A few months ago, the Massachusetts Supreme Judicial Court issued its Ibanez decision, which made it clear that the banks’ foreclosure practices — and indeed, the standard securitization deal — violated longstanding basic Massachusetts real estate law, and thus, many completed Massachusetts foreclosures were invalid. The foreclosing banks, which had either since sold the properties or still “owned” them, had no right to foreclose, and therefore had never owned those properties. So who owns them now? Well, the fact that it’s a question is the very definition of “clouded title.”
Since it has been a couple of months since the Ibanez decision, I called a couple of large title insurance companies in the Boston area to see how title insurance for improperly foreclosed properties is being handled….
One agent called improperly foreclosed homes in Massachusetts “uninsurable.” Another explained that the problem underscored in the Ibanez case has been around for years, and that any title company would need to look at foreclosures dating at least until the late 1970s, when securitization became more common, to make sure no improper foreclosure had happened in all those years. And some properties, she noted, had been foreclosed on multiple times.
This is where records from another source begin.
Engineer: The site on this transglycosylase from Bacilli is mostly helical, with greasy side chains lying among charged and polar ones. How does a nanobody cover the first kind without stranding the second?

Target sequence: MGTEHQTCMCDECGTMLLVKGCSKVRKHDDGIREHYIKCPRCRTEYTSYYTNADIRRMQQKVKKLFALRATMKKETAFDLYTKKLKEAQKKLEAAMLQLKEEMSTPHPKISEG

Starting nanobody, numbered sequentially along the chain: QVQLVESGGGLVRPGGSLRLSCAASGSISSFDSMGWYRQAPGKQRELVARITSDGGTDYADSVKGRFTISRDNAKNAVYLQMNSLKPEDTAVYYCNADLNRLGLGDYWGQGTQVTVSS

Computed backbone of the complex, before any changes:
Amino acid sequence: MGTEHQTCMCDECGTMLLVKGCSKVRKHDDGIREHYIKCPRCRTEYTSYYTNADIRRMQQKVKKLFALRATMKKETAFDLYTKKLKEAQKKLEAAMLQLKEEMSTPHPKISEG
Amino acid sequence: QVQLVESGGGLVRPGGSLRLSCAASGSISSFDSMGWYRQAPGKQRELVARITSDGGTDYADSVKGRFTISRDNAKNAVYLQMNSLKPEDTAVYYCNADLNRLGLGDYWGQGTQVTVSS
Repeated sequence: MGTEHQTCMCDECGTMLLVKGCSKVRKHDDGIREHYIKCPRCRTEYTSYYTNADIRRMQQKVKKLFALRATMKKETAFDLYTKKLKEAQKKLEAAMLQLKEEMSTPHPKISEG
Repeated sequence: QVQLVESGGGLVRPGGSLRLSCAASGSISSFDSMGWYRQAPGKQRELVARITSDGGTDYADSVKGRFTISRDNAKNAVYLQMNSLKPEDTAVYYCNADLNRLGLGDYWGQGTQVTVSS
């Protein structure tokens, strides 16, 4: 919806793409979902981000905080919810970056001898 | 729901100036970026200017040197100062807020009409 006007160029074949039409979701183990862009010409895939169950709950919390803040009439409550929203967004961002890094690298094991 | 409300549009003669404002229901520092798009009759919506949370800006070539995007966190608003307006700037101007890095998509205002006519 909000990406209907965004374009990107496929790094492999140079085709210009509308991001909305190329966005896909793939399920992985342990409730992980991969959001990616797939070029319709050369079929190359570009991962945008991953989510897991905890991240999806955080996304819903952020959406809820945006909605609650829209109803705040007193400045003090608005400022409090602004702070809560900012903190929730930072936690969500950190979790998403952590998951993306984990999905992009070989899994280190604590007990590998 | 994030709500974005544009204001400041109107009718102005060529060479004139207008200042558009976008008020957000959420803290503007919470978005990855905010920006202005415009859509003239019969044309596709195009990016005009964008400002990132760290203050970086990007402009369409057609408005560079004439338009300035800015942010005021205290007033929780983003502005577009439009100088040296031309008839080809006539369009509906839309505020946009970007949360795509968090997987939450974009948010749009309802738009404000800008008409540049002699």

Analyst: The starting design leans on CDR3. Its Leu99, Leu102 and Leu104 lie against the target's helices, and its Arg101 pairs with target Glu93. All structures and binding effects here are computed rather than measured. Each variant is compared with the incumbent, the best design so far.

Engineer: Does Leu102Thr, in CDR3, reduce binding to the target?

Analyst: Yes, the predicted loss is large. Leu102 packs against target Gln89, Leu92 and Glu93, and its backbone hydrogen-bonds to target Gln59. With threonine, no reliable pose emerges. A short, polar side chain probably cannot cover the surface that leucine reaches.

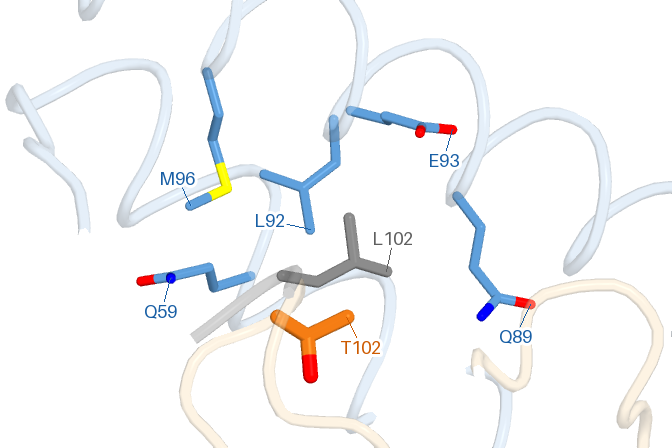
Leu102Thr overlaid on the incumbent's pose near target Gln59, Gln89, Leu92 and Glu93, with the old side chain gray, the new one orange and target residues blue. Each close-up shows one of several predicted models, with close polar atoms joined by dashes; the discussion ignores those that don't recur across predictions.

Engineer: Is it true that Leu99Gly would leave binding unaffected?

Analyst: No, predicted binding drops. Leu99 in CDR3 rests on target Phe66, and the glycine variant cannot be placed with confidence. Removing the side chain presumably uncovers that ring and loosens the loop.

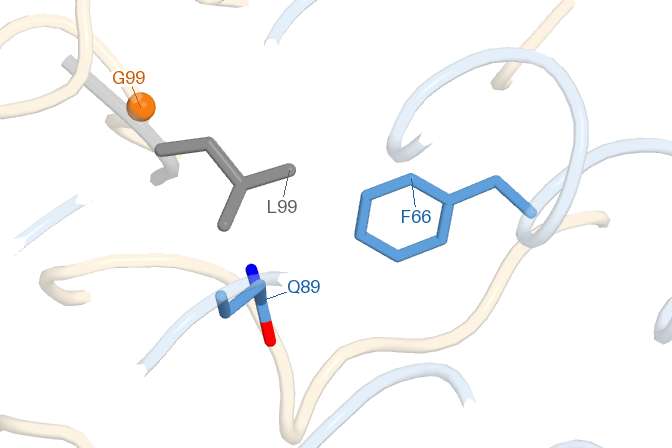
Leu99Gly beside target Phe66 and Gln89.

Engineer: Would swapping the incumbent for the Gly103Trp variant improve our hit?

That agent did note that the problem was worst for properties improperly foreclosed on in recent years that were still bank-owned. Those properties were truly uninsurable. That’s because the bank couldn’t make a claim on the title insurance policy it had purchased when making the original loan, since it was the entity that clouded the title. Indeed, honoring that policy would be like letting a arsonist collect on fire insurance. Thus much of the current bank-owned inventory in Massachusetts is largely uninsurable and thus unsellable.